Additionally, the relationship between BNPL and credit scores is potentially dangerous. Most BNPL providers don’t report on-time payments to major credit bureaus. This means that using these services doesn’t help you build your credit the same way that using a credit card and immediately paying the balance would. However, if you miss a payment, many of these vendors are quick to send the debt to collections, which guarantees a ding on your credit report. It’s essentially a high-risk, no-reward proposition. Since a lower credit score makes it hard, or even impossible, to get approved for a mortgage, car loan, or even rental housing, there’s a potentially dangerous relationship between BNPL and credit scores. Making your Klarna payments on time won’t help your credit, but missed Klarna payments can derail your financial future.
Budgeting with BNPL is also tricky, even if you start the process with the best of intentions. Rick Miller, a financial planner, outlines the issue with a simple statement. According to Miller, when you shop with a BNPL approach, you’re “spending money you don’t really have.” This throws off your ability to plan for the future with your money, especially when it comes to big-picture goals like retirement. According to Miller, “Spending what you can’t afford now will only hurt your future self.”

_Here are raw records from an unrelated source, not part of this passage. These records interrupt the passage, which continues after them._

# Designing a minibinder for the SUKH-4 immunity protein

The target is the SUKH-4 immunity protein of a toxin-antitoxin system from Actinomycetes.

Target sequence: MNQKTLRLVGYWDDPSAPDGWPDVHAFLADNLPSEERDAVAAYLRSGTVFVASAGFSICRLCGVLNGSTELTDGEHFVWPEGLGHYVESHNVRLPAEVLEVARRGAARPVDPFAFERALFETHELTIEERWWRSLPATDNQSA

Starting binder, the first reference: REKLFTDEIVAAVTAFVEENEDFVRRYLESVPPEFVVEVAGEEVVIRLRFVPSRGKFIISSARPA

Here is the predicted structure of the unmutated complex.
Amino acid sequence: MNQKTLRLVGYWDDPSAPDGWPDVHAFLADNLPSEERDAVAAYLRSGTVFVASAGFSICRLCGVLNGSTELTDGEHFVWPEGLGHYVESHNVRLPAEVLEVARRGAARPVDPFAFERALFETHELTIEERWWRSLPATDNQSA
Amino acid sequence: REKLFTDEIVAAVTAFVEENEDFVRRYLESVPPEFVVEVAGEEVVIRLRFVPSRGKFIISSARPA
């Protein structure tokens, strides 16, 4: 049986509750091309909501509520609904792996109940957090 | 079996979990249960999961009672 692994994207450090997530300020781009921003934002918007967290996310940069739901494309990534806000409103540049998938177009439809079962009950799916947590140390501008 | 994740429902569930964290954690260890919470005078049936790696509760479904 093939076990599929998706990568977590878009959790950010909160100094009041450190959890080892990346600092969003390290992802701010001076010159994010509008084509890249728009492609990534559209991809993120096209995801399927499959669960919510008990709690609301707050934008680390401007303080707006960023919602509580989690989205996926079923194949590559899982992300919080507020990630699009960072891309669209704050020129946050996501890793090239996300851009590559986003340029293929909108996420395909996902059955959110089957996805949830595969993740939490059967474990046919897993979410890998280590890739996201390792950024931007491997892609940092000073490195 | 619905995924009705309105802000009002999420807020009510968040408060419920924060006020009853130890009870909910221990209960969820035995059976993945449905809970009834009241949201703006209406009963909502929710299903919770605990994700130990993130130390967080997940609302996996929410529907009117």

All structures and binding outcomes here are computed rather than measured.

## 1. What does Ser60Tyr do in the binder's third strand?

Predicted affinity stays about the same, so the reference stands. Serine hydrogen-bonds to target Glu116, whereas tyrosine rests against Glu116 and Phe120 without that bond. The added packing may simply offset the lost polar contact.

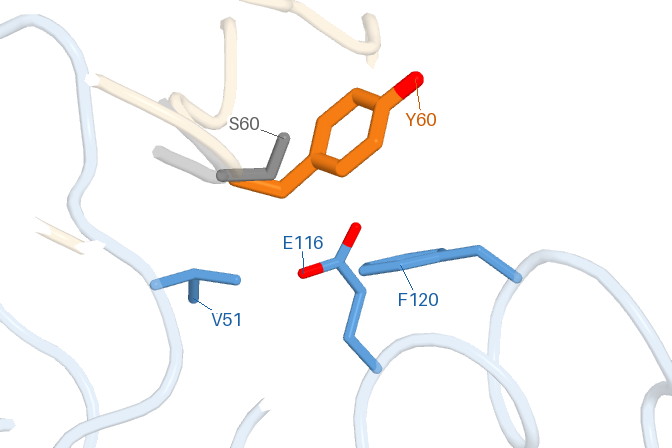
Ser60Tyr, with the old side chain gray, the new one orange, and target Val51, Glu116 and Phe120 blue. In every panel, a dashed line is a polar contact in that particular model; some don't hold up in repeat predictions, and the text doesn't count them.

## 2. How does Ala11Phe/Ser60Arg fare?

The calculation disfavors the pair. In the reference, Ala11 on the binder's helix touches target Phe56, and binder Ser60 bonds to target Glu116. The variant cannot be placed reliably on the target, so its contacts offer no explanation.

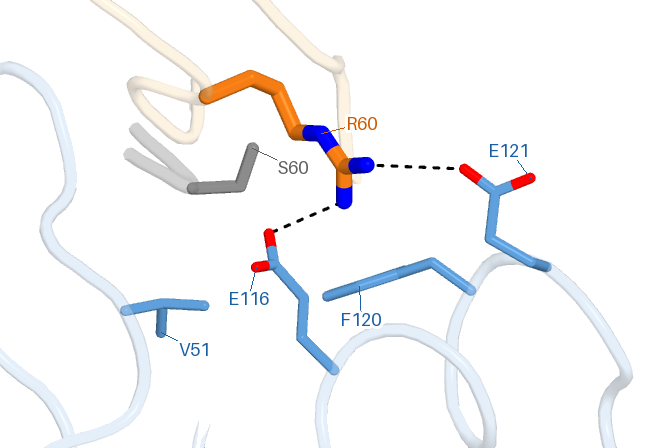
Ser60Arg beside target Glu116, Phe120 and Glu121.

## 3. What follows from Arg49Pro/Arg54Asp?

What You Should Do Before Using BNPL
Whether it’s an online grocery order or some home décor on Amazon, you’ll probably see the “Pay Later” button at the end of your order. Before you click it, take a moment to ask yourself some questions.
First, ask yourself if the purchase is essential. While there’s nothing wrong with enjoying your money when you have some extra, the fact remains that spending money on things that you don’t need when you’re struggling financially puts you on the fast track to financial problems. You also need to ask yourself if you can pay the full amount without affecting your ability to pay bills in the future. If that new outfit is going to make it hard for you to keep your lights on, stick to wearing clothes that you already own.
Finally, ask yourself if you have access to more cost-effective options. Instead of buying that $200 piece of furniture, could you find something functional for half the price, even if it doesn’t have the pattern that you love? When you look for smarter ways to spend your money, you can avoid falling into a pattern of reckless financial behavior.
If you’re leaning on BNPL options because you’re short on cash, consider some of your other options. For instance, a fixed-rate personal loan may come with an interest rate, but it also offers a predictable repayment schedule. You can also reap the benefit of an improved credit score by making your payments on time.
If you’re a homeowner who needs to tap into some extra funds for a large, vital purchase, consider a home-equity loan. Finally, think about checking into community assistance programs. While it’s possible to use BNPL debt responsibly, the fact remains that most people don’t. Even those who go into the process under the assumption that it will be a one-time thing often fall into the trap of using it time after time. When combined with the fact that most BNPL transactions result in missed payments, the risk usually isn’t worth it.
Final Thoughts: Buy Now, Regret Later?
Buy now, pay later options like Klarna can be useful tools in a time when many people are stressed about their finances. However, they come with a great deal of risk that most retailers don’t tell you about. If you’re relying on BNPL as a budgeting tool or as a substitute for emergency funds, it’s time to rethink how you budget your money. Don’t let a few easy payments for something that you don’t really need derail your ability to thrive in the future.